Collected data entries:
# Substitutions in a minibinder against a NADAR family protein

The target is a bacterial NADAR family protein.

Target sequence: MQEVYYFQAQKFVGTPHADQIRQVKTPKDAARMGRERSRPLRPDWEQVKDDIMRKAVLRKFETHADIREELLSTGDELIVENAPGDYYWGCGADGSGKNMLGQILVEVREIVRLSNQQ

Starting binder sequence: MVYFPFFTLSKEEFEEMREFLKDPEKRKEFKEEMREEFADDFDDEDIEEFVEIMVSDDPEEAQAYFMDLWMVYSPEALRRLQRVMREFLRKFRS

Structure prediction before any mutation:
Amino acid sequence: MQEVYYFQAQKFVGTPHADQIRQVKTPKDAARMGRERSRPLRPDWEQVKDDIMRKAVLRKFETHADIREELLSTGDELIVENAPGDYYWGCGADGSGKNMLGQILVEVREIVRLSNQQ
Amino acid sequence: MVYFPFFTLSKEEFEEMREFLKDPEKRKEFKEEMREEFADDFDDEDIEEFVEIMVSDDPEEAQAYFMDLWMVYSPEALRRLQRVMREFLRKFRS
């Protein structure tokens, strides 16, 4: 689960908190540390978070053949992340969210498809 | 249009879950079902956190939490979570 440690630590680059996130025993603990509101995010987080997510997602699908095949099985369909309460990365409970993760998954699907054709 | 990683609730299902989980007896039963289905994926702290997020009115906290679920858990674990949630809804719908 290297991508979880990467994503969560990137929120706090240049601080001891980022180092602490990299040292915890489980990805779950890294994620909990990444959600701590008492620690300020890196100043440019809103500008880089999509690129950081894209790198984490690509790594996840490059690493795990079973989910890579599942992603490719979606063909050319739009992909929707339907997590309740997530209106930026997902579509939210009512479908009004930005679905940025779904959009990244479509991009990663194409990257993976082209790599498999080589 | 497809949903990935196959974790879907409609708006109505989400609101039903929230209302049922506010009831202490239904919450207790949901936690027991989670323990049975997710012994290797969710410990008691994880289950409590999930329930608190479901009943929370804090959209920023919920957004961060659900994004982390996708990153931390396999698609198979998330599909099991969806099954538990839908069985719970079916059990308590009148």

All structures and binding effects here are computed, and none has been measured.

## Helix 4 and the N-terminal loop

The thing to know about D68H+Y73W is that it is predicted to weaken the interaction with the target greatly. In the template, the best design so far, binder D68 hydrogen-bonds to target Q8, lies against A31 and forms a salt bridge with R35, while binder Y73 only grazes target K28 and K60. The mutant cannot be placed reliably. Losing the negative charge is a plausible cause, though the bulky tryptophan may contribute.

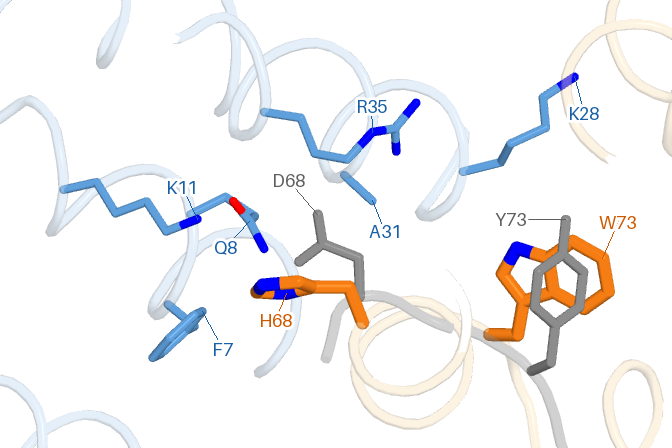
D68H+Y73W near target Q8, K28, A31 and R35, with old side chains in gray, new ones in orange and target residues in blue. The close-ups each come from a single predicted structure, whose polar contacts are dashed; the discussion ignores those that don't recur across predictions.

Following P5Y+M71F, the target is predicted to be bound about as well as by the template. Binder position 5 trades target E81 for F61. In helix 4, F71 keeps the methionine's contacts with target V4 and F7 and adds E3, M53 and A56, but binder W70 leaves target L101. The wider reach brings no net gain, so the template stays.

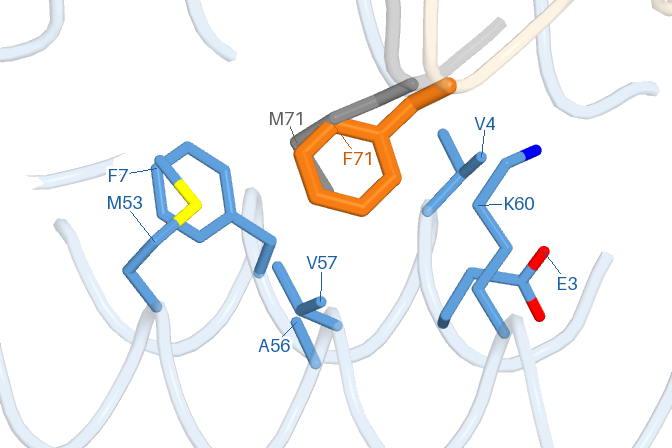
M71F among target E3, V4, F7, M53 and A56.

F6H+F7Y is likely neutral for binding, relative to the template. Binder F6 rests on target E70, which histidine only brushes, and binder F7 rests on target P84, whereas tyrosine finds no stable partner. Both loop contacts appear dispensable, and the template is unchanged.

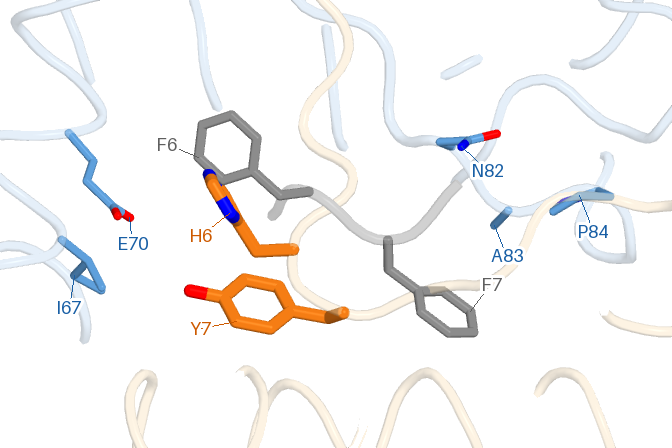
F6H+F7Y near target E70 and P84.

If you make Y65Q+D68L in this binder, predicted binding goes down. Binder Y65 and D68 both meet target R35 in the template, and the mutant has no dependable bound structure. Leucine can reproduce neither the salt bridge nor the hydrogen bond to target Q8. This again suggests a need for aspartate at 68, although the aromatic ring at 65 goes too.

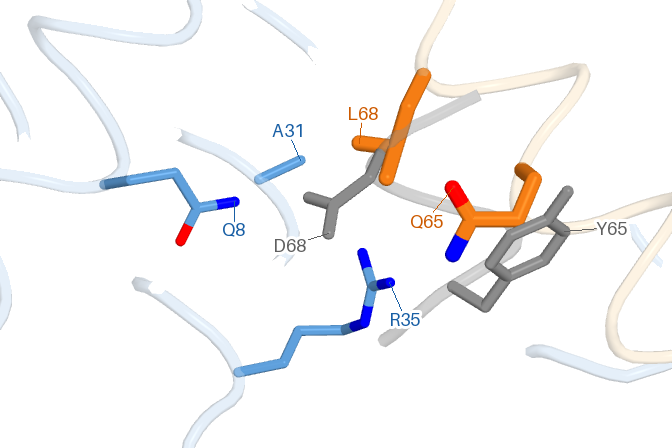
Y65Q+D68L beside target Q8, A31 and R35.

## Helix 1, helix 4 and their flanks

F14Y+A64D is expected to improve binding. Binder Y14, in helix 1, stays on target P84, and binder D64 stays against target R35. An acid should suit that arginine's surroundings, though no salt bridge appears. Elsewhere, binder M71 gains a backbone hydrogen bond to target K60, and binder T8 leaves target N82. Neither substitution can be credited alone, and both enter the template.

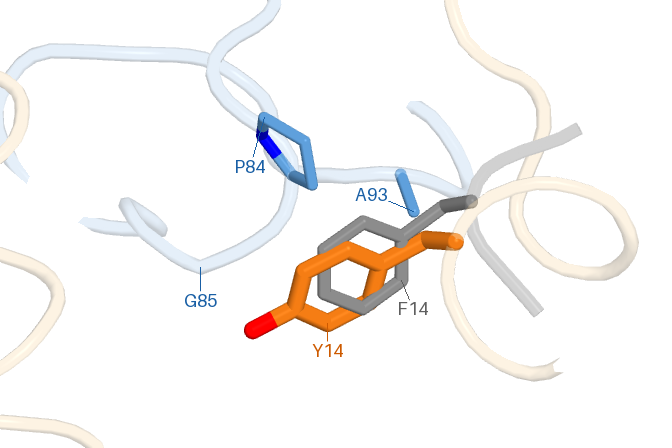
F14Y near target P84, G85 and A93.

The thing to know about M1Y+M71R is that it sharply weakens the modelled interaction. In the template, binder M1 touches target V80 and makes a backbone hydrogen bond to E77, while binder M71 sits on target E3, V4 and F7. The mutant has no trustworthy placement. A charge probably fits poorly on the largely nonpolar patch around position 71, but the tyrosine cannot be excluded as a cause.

# WHAT TO DO:
Among the lines above, the one with "D68H+Y73W near target" opens the part to repeat and the one with "F6H+F7Y near target E70 and P84." closes it; repeat only that part exactly, with no pictures.

# SOLUTION TO THE EXERCISE:
D68H+Y73W near target Q8, K28, A31 and R35, with old side chains in gray, new ones in orange and target residues in blue. The close-ups each come from a single predicted structure, whose polar contacts are dashed; the discussion ignores those that don't recur across predictions.

Following P5Y+M71F, the target is predicted to be bound about as well as by the template. Binder position 5 trades target E81 for F61. In helix 4, F71 keeps the methionine's contacts with target V4 and F7 and adds E3, M53 and A56, but binder W70 leaves target L101. The wider reach brings no net gain, so the template stays.

M71F among target E3, V4, F7, M53 and A56.

F6H+F7Y is likely neutral for binding, relative to the template. Binder F6 rests on target E70, which histidine only brushes, and binder F7 rests on target P84, whereas tyrosine finds no stable partner. Both loop contacts appear dispensable, and the template is unchanged.

F6H+F7Y near target E70 and P84.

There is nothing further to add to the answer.